Countries representing two-thirds of global shipping flows are now thought to be in favor of a levy. While seeking consensus among the 176 members of IMO is common practice, the levy could be pushed through by the IMO despite opposition from some member states.
While the UN Climate Change Convention COP29 meeting in Baku failed to address emissions from shipping and aviation, they will feature on the agenda of the 62nd Subsidiary Bodies meetings of the UNFCCC in Bonn (June 16–26, 2025). While it is expected that agreed-upon IMO provisions will be endorsed under the UNFCCC's technical bodies, Brazil's consistent opposition to emissions levies will make it likely for the Brazilian COP30 Presidency to launch alternative initiatives, including levies on global financial transactions to contribute to the USD 1.3 trillion climate finance target outlined at COP29.
In January 2026, IMO will assess the effectiveness of measures to reduce the carbon intensity of international shipping and will determine if further amendments are necessary.

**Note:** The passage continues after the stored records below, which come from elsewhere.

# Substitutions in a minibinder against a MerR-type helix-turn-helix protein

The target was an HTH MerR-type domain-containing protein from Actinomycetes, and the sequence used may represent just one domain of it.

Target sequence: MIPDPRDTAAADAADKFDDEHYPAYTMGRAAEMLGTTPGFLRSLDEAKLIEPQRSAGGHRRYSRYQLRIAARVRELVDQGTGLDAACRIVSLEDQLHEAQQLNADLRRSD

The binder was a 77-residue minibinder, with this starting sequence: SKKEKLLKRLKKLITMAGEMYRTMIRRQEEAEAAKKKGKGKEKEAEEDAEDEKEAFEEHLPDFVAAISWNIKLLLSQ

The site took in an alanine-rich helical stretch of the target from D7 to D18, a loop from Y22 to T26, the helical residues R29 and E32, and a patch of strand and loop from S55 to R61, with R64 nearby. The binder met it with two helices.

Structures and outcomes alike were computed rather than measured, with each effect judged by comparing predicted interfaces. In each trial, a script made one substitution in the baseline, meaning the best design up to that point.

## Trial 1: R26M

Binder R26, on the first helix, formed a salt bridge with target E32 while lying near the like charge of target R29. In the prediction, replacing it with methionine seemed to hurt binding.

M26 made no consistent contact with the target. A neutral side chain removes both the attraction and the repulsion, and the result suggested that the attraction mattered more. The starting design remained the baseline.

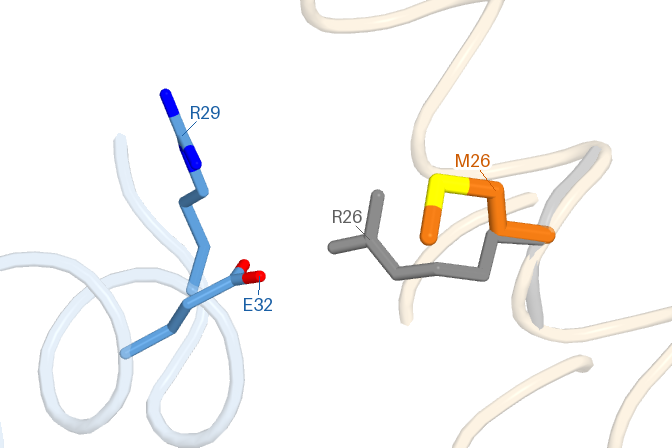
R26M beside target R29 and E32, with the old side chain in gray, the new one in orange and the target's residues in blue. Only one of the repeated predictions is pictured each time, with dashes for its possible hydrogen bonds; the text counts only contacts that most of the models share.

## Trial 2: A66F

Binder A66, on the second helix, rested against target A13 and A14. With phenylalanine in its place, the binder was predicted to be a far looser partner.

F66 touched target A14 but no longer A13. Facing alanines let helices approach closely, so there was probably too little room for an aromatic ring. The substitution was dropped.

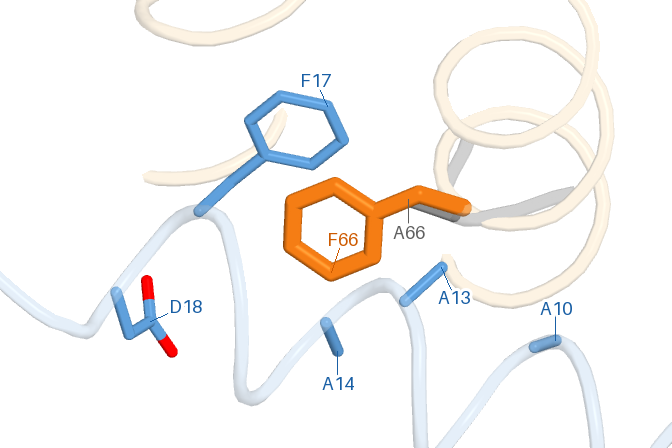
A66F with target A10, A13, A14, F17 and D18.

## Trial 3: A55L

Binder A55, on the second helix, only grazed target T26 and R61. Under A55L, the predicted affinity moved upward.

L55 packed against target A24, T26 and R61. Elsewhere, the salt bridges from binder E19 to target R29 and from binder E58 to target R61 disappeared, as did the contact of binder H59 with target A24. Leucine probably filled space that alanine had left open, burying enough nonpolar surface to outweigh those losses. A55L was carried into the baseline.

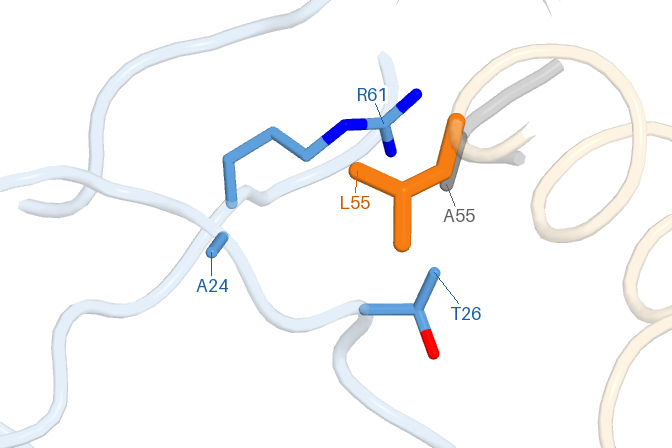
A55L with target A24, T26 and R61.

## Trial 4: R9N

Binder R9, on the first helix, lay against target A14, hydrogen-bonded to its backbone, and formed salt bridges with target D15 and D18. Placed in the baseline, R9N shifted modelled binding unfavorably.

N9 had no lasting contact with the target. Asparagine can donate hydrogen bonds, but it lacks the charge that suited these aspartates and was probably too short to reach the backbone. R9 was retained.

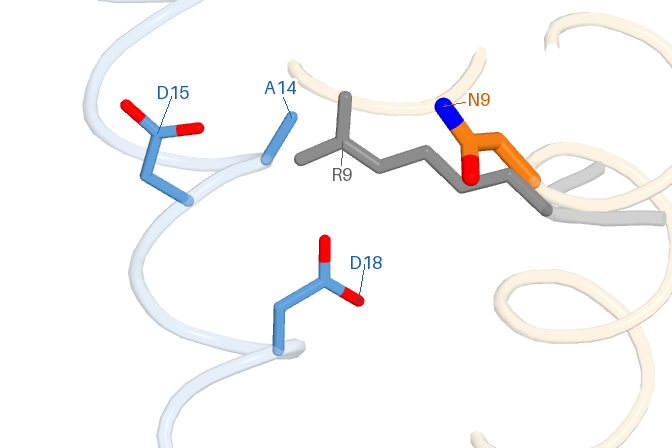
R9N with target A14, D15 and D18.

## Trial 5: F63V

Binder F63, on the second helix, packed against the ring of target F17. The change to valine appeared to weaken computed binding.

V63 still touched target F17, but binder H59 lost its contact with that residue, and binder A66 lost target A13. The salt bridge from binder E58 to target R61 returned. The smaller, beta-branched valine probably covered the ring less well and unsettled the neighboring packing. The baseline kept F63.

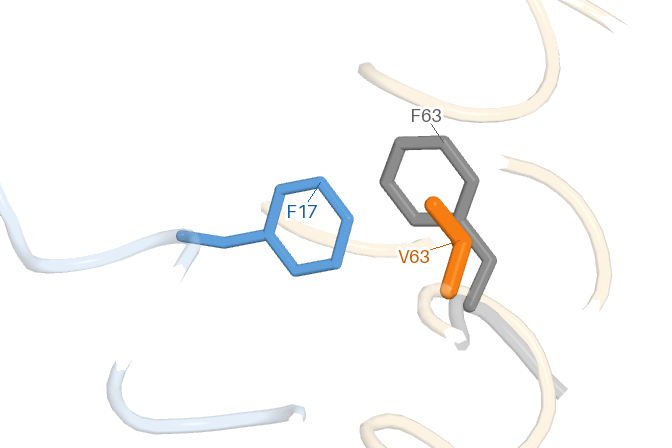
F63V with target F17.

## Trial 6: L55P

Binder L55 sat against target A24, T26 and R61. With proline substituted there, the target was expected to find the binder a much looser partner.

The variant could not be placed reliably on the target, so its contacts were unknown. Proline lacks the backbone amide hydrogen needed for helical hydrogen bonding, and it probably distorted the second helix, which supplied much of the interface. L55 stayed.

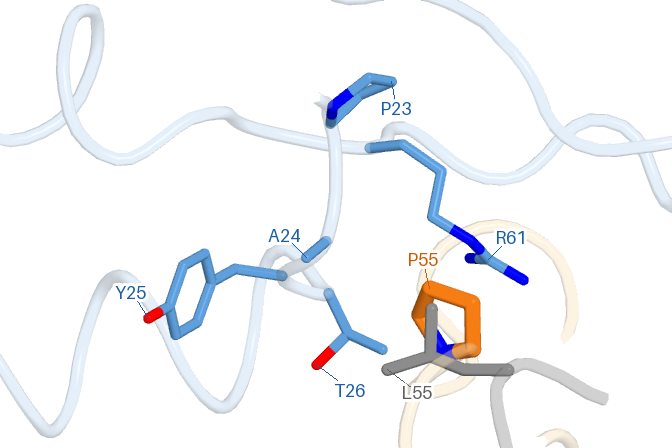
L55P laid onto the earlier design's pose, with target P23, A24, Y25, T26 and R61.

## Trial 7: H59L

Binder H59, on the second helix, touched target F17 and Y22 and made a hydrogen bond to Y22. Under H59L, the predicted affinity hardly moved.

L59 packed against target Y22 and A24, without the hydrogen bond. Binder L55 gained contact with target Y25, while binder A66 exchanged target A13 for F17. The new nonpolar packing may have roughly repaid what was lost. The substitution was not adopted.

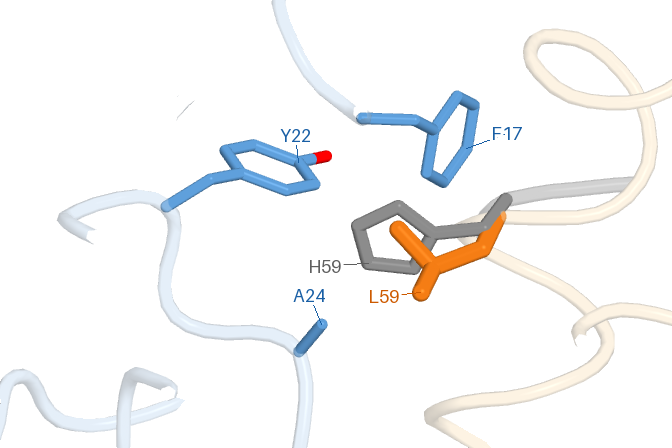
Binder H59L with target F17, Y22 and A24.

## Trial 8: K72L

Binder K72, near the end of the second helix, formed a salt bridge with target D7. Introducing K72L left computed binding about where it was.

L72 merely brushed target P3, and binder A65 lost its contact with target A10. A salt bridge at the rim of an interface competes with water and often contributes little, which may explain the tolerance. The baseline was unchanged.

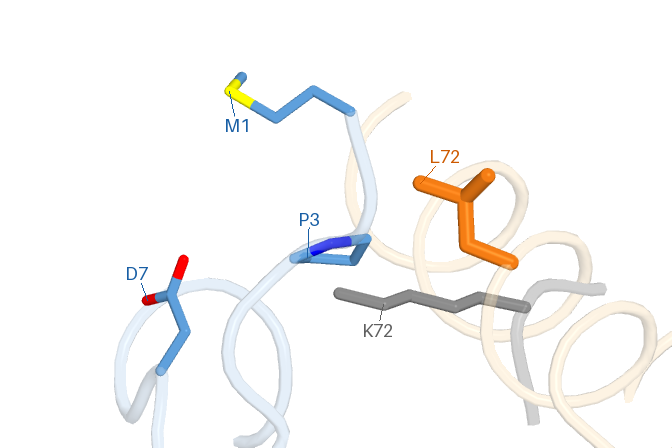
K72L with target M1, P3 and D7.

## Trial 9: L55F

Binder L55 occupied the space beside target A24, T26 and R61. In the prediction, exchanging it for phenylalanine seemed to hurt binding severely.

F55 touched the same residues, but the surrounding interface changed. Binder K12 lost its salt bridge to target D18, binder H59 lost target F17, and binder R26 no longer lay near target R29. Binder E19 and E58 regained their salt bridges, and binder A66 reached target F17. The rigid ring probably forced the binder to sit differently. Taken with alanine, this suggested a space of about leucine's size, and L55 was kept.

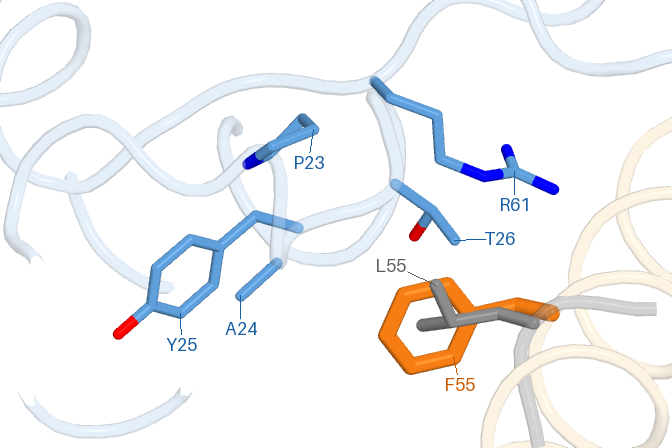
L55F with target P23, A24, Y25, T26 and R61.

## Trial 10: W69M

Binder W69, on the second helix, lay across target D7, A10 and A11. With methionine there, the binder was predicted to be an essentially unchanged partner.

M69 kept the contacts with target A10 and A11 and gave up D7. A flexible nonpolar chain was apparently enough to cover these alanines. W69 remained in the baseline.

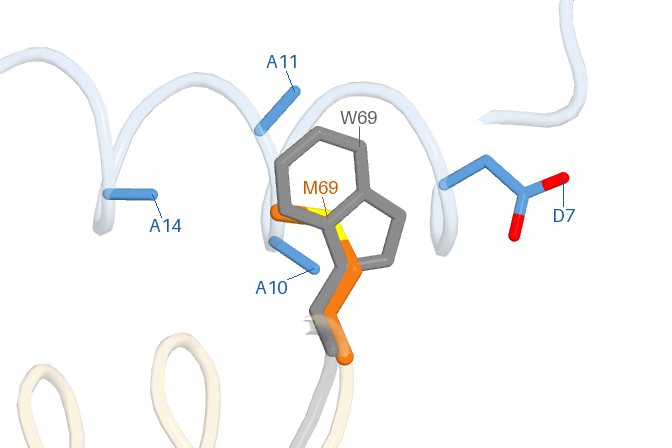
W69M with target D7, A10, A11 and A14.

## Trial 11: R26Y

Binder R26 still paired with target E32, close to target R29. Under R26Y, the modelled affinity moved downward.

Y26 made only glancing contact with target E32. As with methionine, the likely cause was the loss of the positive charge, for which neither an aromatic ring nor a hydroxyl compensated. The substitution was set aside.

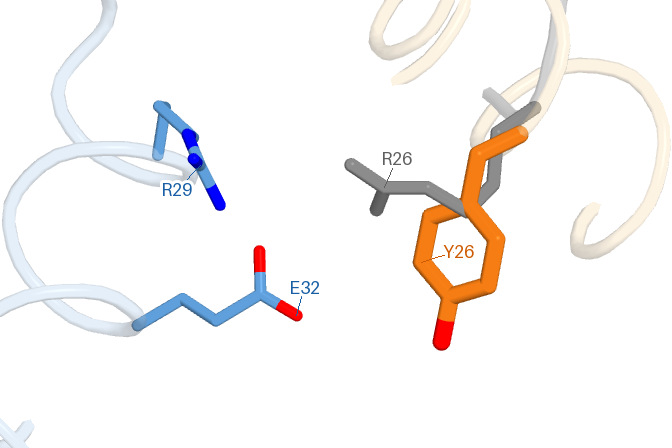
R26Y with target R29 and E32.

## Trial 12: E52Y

Increasing trade tensions—through the unilateral imposition of tariffs and tit-for-tat countermeasures— are thought to constitute a much more serious challenge to the shipping industry in the near term. As a result, trade flows could diminish, in turn, increasing the prospect of overcapacity. As the industry's profitability might be affected, feet-dragging on the transposition of IMO provisions might result.